[cfe-users] C++ lambdas more expensive than blocks?
Benjamin Kramer via cfe-users
cfe-users at lists.llvm.org
Mon Oct 24 12:00:04 PDT 2016
Yes, std::function is a fairly inefficient class. It's useful for
storing a lambda but not so much for passing it around. You can pass
around lambdas as a template argument (requires all callees to be
templates) or as a function pointer if there are no captures. If you
have captures a helper class such as llvm::function_ref might come
in handy, which acts like a function pointer but also allows captures
to be passed around.
On Mon, Oct 24, 2016 at 8:32 PM, Jens Alfke via cfe-users
<cfe-users at lists.llvm.org> wrote:
> I’ve started using C++11 lambdas in my code. A few of them are in performance-sensitive areas, so I was looking at (optimized) assembly code of some of my methods to see what goes on under the hood.
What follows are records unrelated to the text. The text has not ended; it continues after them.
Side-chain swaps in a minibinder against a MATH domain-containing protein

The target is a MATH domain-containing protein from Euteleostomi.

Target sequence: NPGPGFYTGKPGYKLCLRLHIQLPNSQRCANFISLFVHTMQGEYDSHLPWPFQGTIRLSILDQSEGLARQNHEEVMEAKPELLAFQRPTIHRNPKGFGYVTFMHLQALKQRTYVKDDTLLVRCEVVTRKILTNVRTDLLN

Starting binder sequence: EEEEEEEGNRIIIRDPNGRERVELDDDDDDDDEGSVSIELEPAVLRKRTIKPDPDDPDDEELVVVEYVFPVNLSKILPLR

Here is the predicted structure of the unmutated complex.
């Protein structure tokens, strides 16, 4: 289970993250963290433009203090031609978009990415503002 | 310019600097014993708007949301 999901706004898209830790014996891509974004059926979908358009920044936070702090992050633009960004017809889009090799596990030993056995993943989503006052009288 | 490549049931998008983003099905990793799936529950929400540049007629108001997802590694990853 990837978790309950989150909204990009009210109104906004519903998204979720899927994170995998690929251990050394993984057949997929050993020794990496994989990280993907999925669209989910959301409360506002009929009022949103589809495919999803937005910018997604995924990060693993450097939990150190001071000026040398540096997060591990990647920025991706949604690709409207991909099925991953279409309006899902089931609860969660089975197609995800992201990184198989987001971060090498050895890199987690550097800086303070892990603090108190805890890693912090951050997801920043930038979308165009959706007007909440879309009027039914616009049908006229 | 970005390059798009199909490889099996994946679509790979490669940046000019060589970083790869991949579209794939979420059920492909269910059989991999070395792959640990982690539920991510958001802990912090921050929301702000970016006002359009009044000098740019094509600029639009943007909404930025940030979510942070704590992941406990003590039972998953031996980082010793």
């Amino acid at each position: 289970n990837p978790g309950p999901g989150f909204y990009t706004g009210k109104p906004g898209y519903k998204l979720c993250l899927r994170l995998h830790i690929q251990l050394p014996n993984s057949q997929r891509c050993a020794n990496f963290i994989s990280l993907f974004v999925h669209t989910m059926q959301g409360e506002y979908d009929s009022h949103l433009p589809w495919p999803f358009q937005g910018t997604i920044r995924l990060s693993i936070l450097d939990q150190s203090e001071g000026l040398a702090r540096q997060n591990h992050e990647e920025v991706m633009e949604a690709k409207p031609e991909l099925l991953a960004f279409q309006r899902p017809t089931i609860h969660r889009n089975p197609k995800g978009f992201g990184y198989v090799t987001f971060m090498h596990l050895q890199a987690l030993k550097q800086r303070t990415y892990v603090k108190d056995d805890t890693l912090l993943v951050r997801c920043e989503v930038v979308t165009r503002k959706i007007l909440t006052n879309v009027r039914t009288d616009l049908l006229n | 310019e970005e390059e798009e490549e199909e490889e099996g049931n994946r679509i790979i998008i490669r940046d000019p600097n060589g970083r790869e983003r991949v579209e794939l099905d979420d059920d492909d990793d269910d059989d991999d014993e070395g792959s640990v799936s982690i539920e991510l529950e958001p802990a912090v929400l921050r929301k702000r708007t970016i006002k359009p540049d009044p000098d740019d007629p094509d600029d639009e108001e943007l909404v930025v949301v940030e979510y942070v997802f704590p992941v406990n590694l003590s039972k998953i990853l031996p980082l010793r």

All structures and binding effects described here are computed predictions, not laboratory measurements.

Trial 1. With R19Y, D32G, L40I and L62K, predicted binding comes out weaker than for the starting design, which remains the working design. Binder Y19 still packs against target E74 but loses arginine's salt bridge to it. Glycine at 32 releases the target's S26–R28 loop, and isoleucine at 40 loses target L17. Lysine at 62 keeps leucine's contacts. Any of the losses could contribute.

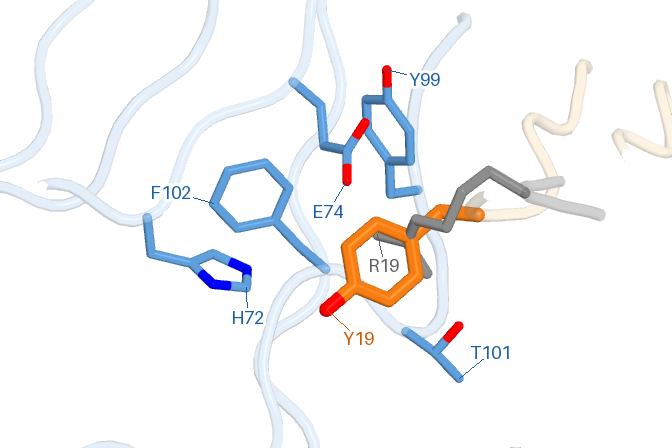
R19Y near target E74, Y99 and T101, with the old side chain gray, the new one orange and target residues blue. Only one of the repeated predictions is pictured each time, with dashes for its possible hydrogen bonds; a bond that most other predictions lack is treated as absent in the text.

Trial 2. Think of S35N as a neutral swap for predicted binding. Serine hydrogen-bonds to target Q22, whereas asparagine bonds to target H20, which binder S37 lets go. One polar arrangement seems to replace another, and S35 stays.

> I don’t entirely understand the code, but the code on the calling side (i.e. the part that creates the lambda and passes it as a function parameter) it looks larger and slower than similar code using Clang blocks. It looks as though there’s overhead in converting the lambda itself into a std::function object … especially because I see a call to a std::function method that makes a heap allocation. :'( The equivalent block-based code just fills out a small struct on the stack and passes its address.
> Is there a more efficient way to pass a lambda to a function in C++? As far as I can tell, a lambda is of an anonymous type that can’t be named*, so the only way to pass it as a parameter is to wrap it in a std::function, which is comparatively expensive.
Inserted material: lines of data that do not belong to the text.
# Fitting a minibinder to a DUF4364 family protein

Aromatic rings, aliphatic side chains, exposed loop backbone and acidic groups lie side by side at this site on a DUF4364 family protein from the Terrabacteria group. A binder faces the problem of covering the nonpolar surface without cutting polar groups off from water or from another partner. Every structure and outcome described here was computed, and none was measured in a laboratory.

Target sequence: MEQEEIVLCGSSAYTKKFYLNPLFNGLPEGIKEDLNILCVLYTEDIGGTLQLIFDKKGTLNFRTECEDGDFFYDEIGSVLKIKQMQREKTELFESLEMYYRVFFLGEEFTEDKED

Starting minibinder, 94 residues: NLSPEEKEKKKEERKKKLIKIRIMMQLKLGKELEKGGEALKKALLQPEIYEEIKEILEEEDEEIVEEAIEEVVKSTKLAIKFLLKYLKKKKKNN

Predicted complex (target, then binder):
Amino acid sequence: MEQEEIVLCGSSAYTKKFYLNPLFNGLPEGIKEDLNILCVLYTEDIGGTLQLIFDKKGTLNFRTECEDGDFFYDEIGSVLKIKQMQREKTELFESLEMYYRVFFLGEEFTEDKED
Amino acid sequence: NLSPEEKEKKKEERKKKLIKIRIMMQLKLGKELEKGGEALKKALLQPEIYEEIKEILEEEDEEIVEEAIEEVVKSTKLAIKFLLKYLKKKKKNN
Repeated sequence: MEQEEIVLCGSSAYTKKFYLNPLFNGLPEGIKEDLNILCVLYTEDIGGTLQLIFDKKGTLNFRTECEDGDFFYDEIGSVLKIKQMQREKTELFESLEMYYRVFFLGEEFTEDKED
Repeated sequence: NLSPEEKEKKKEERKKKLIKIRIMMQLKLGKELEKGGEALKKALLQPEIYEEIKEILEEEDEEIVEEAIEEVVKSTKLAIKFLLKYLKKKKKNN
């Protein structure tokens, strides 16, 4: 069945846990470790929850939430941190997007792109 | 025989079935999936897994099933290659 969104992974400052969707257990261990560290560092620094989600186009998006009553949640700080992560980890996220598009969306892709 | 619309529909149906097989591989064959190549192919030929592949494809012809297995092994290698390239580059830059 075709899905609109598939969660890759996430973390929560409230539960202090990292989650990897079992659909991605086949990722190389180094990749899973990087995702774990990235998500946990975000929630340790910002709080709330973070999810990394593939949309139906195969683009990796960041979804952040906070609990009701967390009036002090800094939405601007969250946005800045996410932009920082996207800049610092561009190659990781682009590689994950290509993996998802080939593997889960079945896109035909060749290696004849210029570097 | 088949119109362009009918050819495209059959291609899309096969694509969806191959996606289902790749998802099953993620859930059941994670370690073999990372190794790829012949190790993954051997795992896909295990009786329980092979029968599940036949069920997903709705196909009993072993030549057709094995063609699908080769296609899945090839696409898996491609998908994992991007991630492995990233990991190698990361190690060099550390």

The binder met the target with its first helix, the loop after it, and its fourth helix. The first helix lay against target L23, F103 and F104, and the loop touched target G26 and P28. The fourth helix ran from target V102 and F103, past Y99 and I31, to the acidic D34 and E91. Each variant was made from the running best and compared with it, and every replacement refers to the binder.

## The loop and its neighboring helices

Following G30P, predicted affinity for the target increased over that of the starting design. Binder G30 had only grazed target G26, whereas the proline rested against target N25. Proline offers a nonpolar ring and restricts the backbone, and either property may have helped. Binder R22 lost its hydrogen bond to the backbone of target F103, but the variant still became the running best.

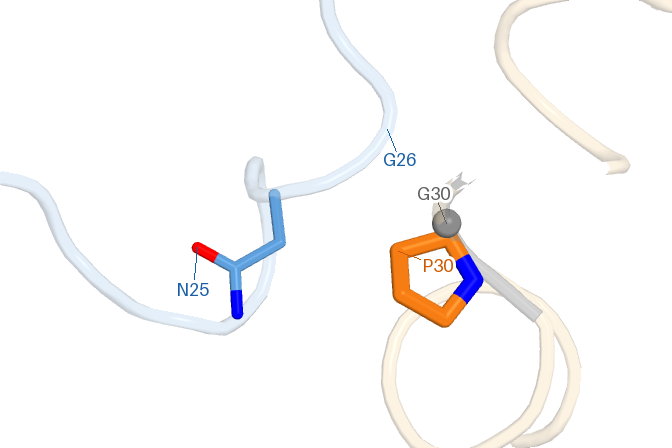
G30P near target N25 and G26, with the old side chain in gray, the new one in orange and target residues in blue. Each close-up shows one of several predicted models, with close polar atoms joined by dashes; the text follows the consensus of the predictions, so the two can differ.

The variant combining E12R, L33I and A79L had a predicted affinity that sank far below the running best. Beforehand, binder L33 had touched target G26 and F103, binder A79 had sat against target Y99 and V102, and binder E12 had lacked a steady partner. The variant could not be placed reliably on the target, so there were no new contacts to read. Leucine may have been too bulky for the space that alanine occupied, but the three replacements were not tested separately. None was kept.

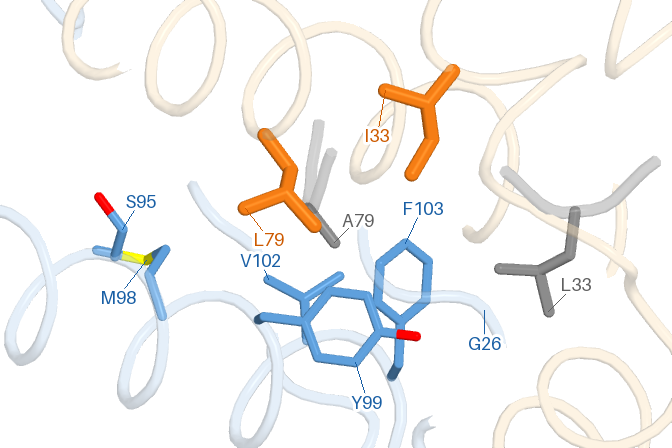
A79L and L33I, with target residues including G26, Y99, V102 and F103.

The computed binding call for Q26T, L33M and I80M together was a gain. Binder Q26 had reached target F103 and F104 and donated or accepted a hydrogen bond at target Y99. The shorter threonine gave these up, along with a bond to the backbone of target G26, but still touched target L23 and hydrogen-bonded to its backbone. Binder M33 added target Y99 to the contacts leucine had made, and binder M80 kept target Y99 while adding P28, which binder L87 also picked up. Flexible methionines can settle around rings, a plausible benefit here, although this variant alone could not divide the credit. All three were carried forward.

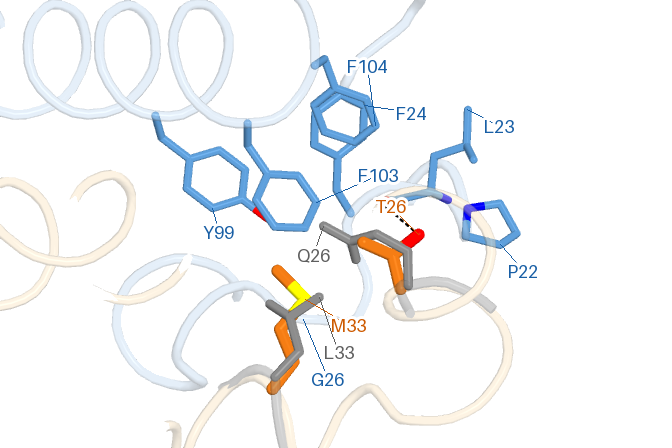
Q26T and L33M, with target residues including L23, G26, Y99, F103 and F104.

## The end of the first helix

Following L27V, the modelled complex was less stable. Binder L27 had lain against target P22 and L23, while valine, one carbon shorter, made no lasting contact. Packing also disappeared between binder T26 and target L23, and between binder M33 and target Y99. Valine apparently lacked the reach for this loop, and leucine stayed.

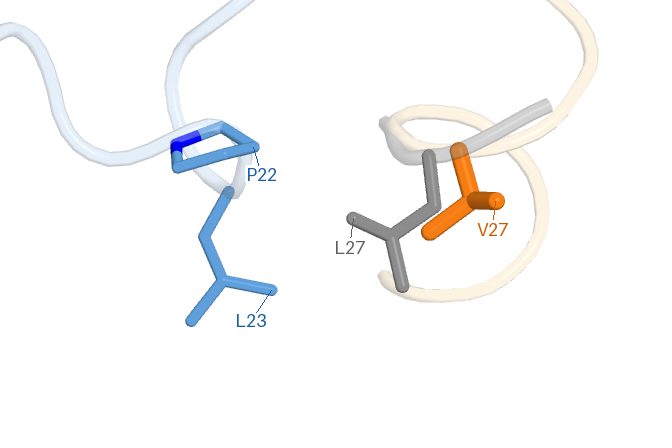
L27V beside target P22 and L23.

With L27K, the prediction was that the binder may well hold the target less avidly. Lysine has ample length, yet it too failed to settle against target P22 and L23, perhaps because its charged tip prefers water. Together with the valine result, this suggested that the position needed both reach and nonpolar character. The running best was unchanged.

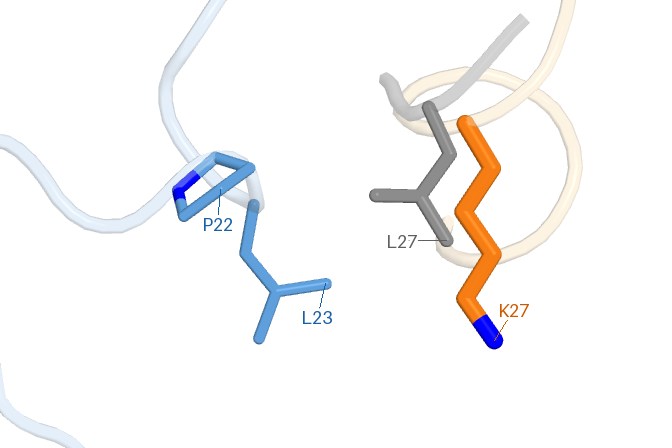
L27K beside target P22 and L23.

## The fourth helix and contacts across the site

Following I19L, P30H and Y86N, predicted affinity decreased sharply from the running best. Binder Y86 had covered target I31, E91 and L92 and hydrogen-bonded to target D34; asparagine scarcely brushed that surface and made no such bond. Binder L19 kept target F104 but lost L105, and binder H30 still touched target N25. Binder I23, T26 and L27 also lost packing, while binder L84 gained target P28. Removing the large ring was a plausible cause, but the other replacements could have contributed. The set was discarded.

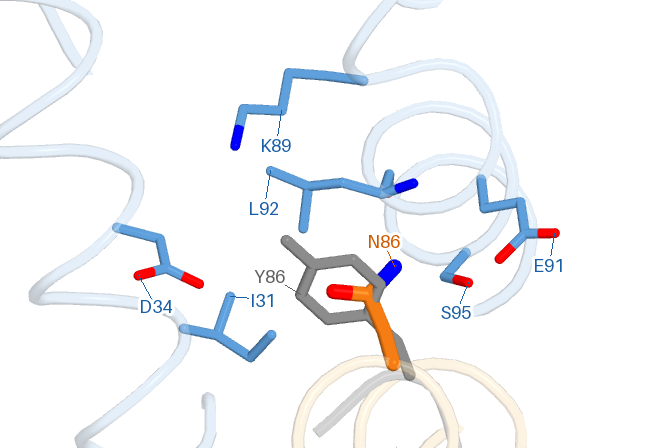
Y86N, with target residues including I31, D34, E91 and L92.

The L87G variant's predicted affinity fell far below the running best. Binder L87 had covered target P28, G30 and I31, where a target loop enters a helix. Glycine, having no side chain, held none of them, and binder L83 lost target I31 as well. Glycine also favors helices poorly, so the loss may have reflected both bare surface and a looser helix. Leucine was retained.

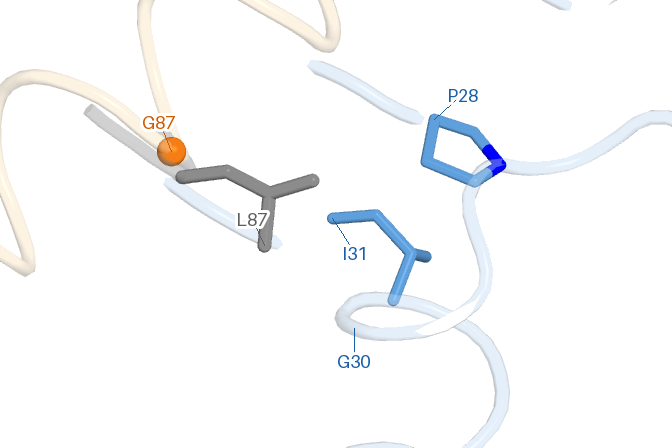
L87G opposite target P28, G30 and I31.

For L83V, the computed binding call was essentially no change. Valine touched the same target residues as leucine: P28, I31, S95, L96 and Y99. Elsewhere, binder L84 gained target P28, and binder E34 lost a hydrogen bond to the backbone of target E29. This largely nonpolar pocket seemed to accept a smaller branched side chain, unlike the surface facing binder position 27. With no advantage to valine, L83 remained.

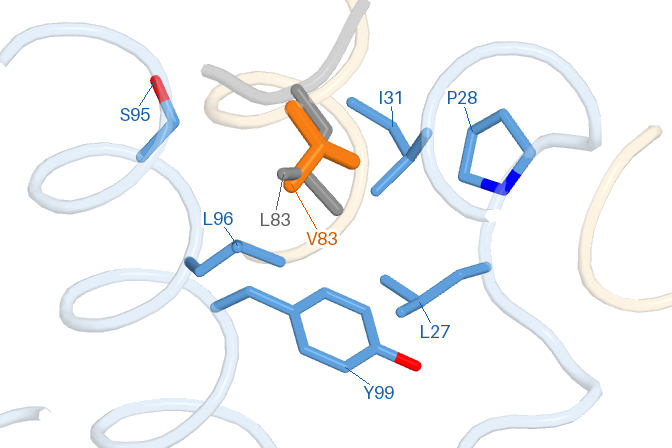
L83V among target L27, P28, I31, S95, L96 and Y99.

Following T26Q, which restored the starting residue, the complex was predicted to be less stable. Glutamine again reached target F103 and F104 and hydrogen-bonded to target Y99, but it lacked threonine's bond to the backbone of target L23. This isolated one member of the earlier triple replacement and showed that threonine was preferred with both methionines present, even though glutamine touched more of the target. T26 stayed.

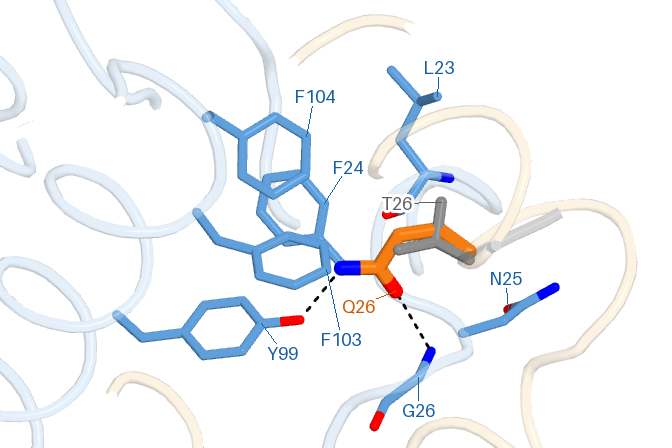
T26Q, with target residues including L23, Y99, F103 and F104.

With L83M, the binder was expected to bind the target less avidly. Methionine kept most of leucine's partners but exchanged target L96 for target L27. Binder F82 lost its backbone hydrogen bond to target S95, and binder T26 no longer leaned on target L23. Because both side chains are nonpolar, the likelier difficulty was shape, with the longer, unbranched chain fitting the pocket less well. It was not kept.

> (My code has to be cross-platform, but I’m thinking of writing some macros that can expand into either lambda or block expressions, depending on the compiler. That way it’ll at least be more efficient when built with Clang.)
> PS: This is with Xcode 8, clang-800.0.38
> * Ironically, my copy of the Tao Te Ching just arrived from Amazon while I was writing this email, and it starts right off with the famous statement “The way you can go isn’t the true way. The name you can say isn’t the true name.”